Combinations & Permutations Flashcards
Combinations & Permutations
Combinations are used when the order in which a task is completed does not matter.
Permutations are used when the order in which a task is completed matters
Combination Formula
C = n!/(k!(n-k!)) —> n choose k
The Fundamental Counting Principle
If there are m ways to perform Task 1 and n ways to perform Task 2 and the tasks are independent, then there are m x n ways to perform both of the tasks together.
Choosing Multiple Items from Multiple Groups - Using “AND”
With constrains - just MULTIPLY the combinations of each of the groups.
Without constrains - one of the groups will have a constrain, use the combination formula. The other groups’ items will be combined to form a larger group with more items. Use the combination formula on this larger group with choose as the remaining spots.
Choosing Multiple Items from Multiple Groups - Using “OR”
With constrains - just ADD the combinations of each of the groups.
Choosing “at least” some number of items
Ex: Team of 4 people. At least 2 must be from group A. There are 5 from group A and 4 from group B
Group A (4 choose 2) X Group B (4 choose 2), then ADD,
Group A (4 choose 3) x Group B (4 choose 1), then ADD
Group A (4 choose 4).
The total combinations are the additions of each scenario combo.
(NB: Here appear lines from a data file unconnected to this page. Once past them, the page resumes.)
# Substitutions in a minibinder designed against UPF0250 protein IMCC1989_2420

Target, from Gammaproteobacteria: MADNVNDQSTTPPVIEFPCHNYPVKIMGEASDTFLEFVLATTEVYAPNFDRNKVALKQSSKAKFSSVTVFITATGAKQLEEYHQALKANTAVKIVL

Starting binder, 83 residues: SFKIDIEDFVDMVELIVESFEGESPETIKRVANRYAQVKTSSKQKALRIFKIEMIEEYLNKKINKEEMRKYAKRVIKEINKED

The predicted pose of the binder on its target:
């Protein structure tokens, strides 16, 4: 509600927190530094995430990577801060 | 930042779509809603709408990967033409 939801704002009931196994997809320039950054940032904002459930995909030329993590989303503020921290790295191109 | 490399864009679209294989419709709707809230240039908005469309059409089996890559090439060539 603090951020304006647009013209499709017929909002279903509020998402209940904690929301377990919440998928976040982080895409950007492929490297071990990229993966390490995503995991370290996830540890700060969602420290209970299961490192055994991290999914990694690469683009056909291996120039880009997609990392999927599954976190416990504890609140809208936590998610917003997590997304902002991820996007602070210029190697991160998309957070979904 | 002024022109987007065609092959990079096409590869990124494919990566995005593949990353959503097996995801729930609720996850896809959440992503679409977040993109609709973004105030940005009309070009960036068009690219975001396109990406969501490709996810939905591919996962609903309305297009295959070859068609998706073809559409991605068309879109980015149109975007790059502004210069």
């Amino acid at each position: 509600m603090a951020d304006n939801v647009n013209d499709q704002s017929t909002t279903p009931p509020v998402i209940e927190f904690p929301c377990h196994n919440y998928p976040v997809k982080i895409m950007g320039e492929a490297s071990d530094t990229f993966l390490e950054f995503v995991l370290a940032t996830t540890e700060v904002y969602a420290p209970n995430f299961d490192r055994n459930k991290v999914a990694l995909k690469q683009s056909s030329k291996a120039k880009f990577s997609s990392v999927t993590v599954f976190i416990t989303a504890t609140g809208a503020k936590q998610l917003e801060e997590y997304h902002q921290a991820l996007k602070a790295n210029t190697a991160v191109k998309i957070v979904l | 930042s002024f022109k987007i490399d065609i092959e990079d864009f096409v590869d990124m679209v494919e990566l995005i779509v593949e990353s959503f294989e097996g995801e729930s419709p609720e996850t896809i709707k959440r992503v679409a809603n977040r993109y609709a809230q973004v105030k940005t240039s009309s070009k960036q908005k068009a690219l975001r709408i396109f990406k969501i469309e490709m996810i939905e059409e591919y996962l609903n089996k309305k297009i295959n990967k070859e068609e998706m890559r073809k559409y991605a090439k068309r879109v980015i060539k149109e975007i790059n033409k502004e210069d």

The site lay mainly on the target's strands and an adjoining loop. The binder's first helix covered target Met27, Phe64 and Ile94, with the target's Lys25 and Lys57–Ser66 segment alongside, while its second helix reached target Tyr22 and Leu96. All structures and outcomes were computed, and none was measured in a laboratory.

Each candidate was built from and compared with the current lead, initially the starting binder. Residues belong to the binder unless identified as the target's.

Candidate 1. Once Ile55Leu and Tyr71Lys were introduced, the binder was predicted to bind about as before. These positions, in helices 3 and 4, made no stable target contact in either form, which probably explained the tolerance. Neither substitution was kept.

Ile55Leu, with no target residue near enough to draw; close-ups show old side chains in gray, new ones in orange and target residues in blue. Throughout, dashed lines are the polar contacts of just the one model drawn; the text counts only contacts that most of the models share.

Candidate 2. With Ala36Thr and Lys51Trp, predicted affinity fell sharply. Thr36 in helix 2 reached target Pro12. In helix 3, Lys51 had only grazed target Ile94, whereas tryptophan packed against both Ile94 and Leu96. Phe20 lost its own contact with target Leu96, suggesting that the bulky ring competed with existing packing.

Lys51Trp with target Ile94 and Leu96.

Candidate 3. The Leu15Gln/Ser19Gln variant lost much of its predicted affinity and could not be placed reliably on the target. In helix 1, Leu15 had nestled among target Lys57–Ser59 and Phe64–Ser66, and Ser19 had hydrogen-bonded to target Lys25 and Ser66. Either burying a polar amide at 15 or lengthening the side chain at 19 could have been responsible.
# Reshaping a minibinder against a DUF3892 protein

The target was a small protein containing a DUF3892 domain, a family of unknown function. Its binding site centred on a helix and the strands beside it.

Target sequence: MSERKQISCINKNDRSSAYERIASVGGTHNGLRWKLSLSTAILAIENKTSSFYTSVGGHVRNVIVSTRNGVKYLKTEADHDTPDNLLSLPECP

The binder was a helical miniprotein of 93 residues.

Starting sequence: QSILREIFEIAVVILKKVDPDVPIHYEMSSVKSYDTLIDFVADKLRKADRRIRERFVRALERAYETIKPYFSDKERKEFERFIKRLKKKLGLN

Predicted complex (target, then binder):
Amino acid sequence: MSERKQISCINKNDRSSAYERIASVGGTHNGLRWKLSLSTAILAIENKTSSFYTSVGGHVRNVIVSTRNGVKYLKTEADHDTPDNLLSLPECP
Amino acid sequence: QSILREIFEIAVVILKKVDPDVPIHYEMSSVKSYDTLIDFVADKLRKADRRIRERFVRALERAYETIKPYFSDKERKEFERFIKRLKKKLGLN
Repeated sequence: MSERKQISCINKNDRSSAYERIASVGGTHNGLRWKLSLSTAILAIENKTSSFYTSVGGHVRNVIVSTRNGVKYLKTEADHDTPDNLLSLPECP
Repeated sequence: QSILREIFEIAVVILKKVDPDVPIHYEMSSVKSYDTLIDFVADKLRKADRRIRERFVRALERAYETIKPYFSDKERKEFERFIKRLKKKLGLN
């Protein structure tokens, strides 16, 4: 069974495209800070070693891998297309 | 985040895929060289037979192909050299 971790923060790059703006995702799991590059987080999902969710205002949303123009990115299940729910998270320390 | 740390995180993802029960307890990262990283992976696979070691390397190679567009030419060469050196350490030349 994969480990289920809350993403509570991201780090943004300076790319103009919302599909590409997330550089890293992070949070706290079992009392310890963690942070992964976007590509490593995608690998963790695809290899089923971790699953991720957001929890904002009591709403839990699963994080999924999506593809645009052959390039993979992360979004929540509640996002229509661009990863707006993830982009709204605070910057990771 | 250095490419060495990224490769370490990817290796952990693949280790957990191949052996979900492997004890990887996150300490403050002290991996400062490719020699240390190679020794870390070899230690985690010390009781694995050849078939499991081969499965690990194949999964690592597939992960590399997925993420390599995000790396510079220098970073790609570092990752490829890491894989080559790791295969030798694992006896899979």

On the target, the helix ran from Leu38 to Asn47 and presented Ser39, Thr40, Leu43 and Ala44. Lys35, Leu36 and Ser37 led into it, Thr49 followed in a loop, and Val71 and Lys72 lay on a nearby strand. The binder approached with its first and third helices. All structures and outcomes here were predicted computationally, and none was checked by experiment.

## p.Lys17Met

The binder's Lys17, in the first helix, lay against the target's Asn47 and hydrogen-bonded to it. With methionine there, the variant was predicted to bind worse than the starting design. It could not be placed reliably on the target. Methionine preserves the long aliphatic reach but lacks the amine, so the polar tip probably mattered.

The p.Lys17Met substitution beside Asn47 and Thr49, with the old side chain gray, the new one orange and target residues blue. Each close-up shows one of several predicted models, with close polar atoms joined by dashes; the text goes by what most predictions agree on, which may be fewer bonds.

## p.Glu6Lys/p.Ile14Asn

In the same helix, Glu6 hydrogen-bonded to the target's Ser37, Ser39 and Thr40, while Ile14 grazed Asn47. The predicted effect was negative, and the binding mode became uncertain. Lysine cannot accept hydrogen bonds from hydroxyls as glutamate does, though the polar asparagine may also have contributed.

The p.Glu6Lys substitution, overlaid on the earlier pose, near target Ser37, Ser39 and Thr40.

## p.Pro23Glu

Collectively Exhaustive Events
If two events are collectively exhaustive. You can use Total Combo = Combo A + Combo B
This can be applied to “at least 1” scenarios. Use Total Combo = At Least 1 + None
Dependent Combinations
If the occurrence of event A, changes the occurrence of event B, then apply logic (reduce pool & selection numbers) as you work your way through the events A –> C. Multiply the combinations of all the events and then divide by (#events)!
Permutations - The order of the items/objects matters
Permutation formula —> n P k = n!/(n-k)!
Permutation formula for Indistinguishable Items w/o repeats –> N!
Permutation formula for Indistinguishable Items with repeats —> P = N!/[(r1)! x (r2)! x (r3)!…]
Permutation Formula for Circular Arrangements –> (K-1)!
Permutation for items that must be together –> (y-x+1)!(x)!, y is unique items and x are items that must be together.